▶ _About this task_
In the entries that follow, find the line containing "D6E, overlaid on"; from there, copy every line exactly through the line containing "In silico complex, binder".

Collection entries:
#####
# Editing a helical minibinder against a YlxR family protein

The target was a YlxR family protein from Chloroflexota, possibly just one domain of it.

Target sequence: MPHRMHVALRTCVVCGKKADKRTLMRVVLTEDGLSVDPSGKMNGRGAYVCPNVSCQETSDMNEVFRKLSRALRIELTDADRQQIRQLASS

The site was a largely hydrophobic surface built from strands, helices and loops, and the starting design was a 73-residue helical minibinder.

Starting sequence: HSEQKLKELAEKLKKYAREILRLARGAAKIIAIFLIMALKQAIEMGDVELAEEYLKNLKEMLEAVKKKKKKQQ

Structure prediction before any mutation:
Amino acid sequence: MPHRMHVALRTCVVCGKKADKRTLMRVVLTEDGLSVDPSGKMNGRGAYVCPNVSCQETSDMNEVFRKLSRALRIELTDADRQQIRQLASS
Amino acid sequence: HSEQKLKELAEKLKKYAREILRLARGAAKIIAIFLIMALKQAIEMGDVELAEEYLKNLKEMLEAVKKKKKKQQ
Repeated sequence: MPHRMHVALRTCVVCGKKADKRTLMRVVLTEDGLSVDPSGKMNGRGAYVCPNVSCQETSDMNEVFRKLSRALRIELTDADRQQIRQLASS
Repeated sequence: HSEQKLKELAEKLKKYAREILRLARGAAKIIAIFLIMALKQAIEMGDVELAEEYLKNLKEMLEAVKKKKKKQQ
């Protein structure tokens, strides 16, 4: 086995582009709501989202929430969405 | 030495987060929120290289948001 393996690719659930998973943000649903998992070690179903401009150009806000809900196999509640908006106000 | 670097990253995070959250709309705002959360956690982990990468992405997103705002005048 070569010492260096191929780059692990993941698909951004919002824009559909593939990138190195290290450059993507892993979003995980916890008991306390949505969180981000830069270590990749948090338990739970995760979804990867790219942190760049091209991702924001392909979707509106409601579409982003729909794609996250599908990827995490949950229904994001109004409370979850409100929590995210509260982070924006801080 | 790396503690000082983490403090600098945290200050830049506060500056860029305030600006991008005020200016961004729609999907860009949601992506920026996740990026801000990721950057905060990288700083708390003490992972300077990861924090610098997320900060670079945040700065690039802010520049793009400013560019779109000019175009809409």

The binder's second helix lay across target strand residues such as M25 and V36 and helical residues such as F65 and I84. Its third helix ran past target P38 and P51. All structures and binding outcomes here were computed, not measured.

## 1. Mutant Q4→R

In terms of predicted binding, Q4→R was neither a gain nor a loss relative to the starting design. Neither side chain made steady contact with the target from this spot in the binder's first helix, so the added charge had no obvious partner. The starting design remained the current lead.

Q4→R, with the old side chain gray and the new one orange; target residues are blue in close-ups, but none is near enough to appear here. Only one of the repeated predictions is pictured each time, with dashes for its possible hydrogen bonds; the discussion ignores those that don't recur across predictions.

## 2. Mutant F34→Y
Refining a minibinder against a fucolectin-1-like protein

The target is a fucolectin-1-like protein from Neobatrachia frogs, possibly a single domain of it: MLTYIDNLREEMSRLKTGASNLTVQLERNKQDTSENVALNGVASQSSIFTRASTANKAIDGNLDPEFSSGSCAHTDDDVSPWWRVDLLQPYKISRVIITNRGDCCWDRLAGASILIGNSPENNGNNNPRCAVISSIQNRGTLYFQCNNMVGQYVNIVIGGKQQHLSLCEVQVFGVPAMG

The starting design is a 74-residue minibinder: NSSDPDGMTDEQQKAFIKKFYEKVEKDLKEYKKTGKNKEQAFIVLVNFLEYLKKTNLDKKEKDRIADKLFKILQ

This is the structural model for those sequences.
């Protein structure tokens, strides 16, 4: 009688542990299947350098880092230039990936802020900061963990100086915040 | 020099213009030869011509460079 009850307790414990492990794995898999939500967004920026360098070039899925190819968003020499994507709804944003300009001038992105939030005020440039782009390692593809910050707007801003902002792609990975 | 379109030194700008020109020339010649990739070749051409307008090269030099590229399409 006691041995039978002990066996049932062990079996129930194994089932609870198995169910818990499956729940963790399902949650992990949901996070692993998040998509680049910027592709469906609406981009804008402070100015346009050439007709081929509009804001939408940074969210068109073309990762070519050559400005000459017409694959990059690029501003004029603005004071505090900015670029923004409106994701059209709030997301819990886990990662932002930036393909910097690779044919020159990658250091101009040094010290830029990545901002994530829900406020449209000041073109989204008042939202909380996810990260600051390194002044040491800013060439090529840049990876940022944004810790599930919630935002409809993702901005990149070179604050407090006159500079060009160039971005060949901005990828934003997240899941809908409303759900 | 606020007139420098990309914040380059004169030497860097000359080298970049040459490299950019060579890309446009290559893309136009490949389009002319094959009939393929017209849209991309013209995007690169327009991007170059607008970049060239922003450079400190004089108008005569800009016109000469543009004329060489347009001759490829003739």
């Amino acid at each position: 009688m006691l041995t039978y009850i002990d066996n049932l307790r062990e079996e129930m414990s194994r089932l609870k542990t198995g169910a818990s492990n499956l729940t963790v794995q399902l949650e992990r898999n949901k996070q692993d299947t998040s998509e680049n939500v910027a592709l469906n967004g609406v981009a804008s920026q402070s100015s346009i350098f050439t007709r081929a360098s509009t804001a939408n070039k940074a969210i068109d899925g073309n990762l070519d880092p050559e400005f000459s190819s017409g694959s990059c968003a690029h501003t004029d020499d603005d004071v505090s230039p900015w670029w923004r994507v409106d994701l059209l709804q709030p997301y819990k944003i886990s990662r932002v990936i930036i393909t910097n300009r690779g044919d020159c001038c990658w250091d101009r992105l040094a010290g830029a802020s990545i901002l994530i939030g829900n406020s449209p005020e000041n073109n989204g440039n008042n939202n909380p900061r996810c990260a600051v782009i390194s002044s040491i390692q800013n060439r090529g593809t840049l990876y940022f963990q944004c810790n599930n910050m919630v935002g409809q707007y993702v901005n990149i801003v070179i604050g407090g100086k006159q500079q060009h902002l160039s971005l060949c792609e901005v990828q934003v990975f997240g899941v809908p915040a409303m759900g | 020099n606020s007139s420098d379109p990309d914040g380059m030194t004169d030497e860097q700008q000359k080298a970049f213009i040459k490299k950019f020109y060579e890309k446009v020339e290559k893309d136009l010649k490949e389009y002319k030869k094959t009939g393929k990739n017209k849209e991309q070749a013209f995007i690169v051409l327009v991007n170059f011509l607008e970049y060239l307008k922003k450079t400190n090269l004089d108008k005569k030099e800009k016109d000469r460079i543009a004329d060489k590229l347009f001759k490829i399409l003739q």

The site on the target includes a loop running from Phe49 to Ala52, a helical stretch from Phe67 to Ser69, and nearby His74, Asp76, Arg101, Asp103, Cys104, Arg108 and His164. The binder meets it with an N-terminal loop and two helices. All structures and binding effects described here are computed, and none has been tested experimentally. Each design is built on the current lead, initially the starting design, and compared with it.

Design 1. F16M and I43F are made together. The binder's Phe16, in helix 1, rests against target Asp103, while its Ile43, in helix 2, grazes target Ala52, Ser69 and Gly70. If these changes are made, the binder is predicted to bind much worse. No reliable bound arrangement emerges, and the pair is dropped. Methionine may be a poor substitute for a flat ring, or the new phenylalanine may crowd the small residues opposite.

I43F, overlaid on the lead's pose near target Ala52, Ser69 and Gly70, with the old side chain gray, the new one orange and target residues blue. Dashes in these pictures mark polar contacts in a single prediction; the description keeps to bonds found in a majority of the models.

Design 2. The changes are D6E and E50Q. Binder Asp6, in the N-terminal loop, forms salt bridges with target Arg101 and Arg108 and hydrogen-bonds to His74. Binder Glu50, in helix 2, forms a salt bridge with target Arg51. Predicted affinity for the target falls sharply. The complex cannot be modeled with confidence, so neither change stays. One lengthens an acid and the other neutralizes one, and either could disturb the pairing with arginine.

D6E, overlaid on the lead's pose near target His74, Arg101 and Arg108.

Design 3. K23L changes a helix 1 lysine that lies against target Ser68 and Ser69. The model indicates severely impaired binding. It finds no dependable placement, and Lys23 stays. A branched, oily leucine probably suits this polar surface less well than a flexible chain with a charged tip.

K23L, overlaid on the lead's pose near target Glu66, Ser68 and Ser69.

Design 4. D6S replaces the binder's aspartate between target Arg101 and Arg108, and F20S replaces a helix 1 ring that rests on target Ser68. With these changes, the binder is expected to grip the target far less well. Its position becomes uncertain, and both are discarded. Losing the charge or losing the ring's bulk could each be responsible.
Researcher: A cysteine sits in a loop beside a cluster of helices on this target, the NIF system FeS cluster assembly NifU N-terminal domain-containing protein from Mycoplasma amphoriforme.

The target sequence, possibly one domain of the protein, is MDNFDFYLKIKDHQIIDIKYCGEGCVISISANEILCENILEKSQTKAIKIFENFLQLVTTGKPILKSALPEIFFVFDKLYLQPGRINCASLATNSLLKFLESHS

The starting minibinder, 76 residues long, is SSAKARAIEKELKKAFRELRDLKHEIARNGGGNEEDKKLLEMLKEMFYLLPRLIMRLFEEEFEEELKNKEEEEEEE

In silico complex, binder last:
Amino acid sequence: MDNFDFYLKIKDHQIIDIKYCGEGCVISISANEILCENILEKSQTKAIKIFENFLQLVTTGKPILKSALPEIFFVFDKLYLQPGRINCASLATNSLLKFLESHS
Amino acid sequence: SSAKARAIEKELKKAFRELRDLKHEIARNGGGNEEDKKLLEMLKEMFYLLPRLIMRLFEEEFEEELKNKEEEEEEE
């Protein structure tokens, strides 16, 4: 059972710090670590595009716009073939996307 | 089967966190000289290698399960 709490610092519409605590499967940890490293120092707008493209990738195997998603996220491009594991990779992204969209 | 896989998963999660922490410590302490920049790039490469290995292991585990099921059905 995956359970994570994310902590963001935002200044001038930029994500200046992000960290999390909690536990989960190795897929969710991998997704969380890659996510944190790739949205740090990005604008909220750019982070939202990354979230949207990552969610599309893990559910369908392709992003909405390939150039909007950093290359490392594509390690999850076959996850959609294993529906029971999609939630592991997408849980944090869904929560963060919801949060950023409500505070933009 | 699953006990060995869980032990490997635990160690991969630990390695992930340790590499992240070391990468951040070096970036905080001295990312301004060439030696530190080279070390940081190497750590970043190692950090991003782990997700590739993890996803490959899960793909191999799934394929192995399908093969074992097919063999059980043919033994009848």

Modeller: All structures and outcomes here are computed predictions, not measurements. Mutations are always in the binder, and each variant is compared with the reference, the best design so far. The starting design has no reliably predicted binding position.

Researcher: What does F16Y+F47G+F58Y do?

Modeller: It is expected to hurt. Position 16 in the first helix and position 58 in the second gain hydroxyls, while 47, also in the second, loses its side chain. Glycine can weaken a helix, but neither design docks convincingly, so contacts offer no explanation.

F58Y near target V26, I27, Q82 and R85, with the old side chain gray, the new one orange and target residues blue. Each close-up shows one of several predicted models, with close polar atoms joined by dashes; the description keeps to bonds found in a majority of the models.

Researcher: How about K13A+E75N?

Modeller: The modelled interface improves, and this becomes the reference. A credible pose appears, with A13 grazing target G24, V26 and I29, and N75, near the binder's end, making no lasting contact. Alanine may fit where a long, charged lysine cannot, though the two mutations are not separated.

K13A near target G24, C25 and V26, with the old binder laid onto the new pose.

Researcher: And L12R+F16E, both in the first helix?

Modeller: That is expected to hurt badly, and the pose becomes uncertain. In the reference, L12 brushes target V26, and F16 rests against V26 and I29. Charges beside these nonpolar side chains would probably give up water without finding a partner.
#####
▶ _Solution for this exercise_
D6E, overlaid on the lead's pose near target His74, Arg101 and Arg108.

Design 3. K23L changes a helix 1 lysine that lies against target Ser68 and Ser69. The model indicates severely impaired binding. It finds no dependable placement, and Lys23 stays. A branched, oily leucine probably suits this polar surface less well than a flexible chain with a charged tip.

K23L, overlaid on the lead's pose near target Glu66, Ser68 and Ser69.

Design 4. D6S replaces the binder's aspartate between target Arg101 and Arg108, and F20S replaces a helix 1 ring that rests on target Ser68. With these changes, the binder is expected to grip the target far less well. Its position becomes uncertain, and both are discarded. Losing the charge or losing the ring's bulk could each be responsible.
Researcher: A cysteine sits in a loop beside a cluster of helices on this target, the NIF system FeS cluster assembly NifU N-terminal domain-containing protein from Mycoplasma amphoriforme.

The target sequence, possibly one domain of the protein, is MDNFDFYLKIKDHQIIDIKYCGEGCVISISANEILCENILEKSQTKAIKIFENFLQLVTTGKPILKSALPEIFFVFDKLYLQPGRINCASLATNSLLKFLESHS

The starting minibinder, 76 residues long, is SSAKARAIEKELKKAFRELRDLKHEIARNGGGNEEDKKLLEMLKEMFYLLPRLIMRLFEEEFEEELKNKEEEEEEE

In silico complex, binder last:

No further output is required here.